# Directions for this task
Output verbatim the line with "Glutamate in place of Asp98 near" together with every line beneath it, ending at the last line of the entries.

Stored records
══════

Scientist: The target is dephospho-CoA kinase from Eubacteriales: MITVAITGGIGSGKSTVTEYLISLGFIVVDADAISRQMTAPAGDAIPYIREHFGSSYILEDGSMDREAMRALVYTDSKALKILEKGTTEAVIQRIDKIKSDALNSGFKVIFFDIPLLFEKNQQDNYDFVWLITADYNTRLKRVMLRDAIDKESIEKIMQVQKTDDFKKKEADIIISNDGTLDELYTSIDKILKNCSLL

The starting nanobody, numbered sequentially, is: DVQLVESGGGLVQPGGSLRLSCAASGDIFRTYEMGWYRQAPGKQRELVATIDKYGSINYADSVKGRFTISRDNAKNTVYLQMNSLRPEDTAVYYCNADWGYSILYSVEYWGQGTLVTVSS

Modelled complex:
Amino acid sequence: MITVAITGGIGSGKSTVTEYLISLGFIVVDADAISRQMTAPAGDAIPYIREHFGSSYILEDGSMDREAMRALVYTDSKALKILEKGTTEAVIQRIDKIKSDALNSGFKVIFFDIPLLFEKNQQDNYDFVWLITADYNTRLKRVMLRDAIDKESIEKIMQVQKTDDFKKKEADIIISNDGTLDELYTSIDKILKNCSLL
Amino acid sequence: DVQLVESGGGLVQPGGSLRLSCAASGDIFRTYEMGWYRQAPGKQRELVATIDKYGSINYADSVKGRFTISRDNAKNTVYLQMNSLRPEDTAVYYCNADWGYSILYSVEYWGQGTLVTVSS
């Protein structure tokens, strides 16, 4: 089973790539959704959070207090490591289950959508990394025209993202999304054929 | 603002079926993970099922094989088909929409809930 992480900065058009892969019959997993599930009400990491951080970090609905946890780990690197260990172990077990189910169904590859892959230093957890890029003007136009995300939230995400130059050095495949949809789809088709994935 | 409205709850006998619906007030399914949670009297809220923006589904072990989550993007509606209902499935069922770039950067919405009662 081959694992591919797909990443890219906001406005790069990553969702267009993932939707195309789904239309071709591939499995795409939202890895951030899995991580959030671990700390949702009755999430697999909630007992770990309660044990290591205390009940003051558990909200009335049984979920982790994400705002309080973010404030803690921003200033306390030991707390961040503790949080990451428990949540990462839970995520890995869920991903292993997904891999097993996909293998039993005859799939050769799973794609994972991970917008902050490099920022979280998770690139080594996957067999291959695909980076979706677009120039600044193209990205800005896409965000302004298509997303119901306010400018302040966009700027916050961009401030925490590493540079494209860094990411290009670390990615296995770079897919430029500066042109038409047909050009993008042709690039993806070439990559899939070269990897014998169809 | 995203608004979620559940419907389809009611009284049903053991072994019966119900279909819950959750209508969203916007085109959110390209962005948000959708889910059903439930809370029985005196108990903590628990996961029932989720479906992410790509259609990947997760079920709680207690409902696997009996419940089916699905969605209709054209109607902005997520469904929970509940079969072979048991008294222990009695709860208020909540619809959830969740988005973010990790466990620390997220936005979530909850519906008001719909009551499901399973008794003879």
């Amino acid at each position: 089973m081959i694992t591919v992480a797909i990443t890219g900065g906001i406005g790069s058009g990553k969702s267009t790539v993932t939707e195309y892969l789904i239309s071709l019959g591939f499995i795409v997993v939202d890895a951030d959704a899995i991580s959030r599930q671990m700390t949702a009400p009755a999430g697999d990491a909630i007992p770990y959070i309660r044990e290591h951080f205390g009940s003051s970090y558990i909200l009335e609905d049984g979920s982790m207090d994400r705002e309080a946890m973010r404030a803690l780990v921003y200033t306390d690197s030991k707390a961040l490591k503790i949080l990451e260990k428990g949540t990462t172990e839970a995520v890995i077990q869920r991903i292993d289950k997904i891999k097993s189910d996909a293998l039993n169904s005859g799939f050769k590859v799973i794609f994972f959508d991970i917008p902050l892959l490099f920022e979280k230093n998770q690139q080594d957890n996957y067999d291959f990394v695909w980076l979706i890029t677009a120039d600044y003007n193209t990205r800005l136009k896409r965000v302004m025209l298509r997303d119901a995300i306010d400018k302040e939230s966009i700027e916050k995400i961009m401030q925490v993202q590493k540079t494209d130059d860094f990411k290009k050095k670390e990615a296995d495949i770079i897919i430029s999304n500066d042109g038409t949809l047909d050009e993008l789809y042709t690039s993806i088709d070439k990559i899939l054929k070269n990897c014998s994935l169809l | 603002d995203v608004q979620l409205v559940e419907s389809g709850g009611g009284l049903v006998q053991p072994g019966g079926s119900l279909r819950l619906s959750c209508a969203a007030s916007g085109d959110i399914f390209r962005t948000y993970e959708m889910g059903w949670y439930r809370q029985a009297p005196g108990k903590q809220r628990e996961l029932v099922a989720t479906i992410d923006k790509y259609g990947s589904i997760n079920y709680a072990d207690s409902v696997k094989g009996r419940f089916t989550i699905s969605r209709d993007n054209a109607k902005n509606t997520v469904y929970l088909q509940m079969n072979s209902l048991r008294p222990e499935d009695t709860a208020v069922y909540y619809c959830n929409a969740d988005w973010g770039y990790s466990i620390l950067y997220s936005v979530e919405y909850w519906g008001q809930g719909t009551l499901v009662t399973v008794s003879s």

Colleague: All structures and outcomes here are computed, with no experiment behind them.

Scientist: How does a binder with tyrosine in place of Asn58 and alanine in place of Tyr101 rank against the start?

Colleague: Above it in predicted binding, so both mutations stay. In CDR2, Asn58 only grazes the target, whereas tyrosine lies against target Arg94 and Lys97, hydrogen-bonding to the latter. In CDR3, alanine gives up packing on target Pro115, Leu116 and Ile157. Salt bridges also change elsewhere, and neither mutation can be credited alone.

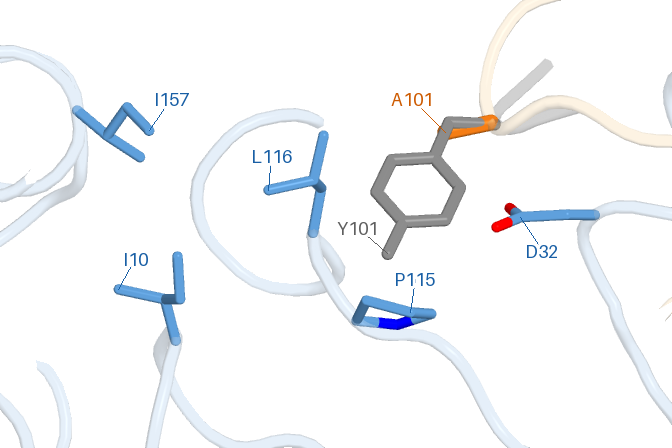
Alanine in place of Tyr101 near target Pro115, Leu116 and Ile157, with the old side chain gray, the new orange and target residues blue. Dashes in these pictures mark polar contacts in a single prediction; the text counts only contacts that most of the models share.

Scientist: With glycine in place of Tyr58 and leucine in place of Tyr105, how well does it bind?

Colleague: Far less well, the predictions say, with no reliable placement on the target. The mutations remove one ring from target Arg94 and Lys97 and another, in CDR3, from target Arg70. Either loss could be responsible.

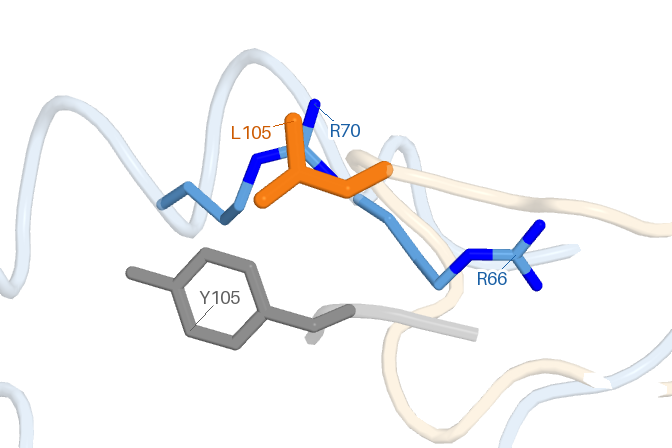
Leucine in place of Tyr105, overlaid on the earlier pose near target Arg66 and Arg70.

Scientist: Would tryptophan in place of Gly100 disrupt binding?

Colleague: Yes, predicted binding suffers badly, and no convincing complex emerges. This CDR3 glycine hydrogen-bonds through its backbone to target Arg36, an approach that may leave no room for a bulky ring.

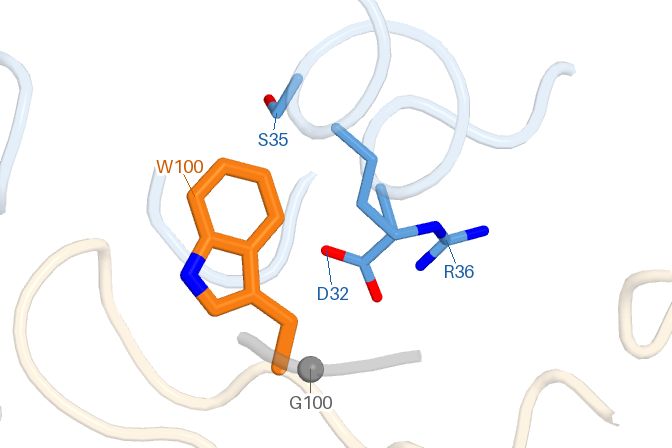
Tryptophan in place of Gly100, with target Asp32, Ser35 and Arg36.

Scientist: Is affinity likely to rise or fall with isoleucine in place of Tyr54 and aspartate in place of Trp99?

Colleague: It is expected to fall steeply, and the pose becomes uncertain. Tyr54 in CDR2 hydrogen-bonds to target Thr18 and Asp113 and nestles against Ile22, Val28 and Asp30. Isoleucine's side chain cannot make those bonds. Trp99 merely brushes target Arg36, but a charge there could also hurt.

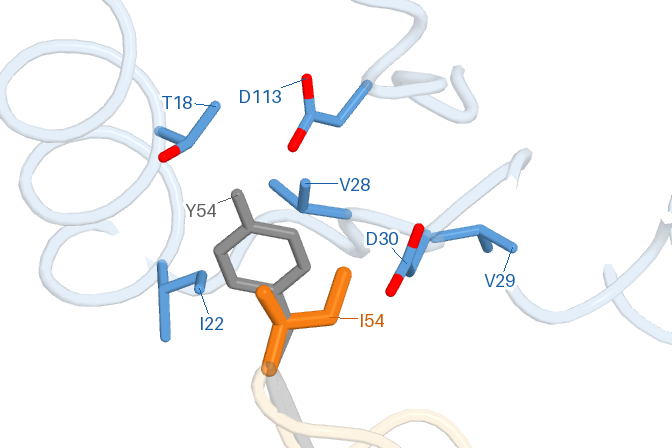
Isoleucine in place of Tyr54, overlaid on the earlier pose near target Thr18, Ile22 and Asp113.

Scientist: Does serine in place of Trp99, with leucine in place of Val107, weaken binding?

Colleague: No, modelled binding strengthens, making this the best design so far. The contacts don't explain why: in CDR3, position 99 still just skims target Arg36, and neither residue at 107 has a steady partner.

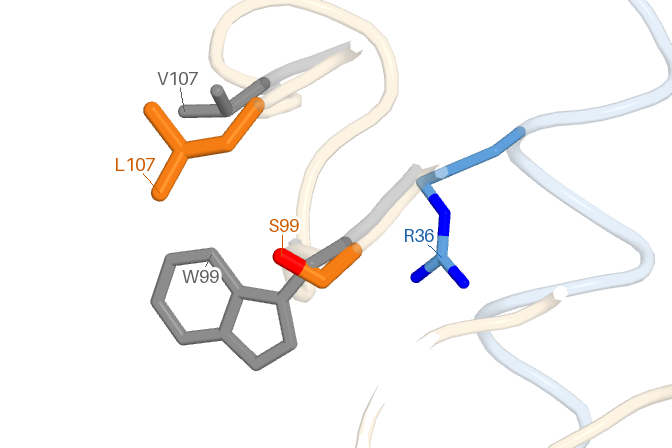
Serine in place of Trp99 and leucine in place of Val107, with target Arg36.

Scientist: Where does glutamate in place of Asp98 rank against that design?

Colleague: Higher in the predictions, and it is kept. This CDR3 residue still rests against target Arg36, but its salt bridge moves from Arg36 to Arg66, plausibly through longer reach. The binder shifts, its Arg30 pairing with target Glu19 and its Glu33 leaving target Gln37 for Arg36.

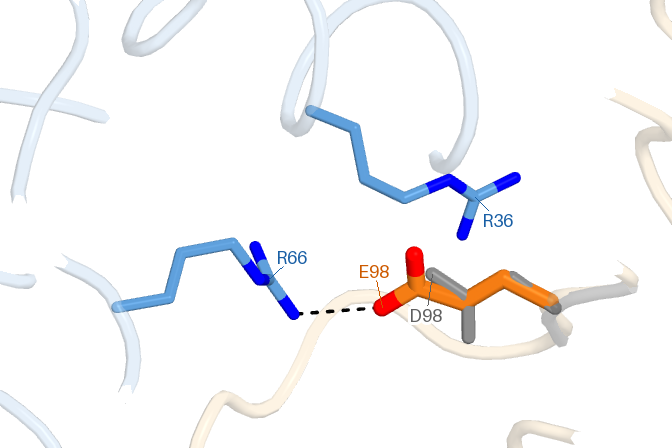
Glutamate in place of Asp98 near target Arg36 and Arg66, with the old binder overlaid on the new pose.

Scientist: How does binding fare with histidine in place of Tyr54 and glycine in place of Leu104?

══════

# Solution to the problem
Glutamate in place of Asp98 near target Arg36 and Arg66, with the old binder overlaid on the new pose.

Scientist: How does binding fare with histidine in place of Tyr54 and glycine in place of Leu104?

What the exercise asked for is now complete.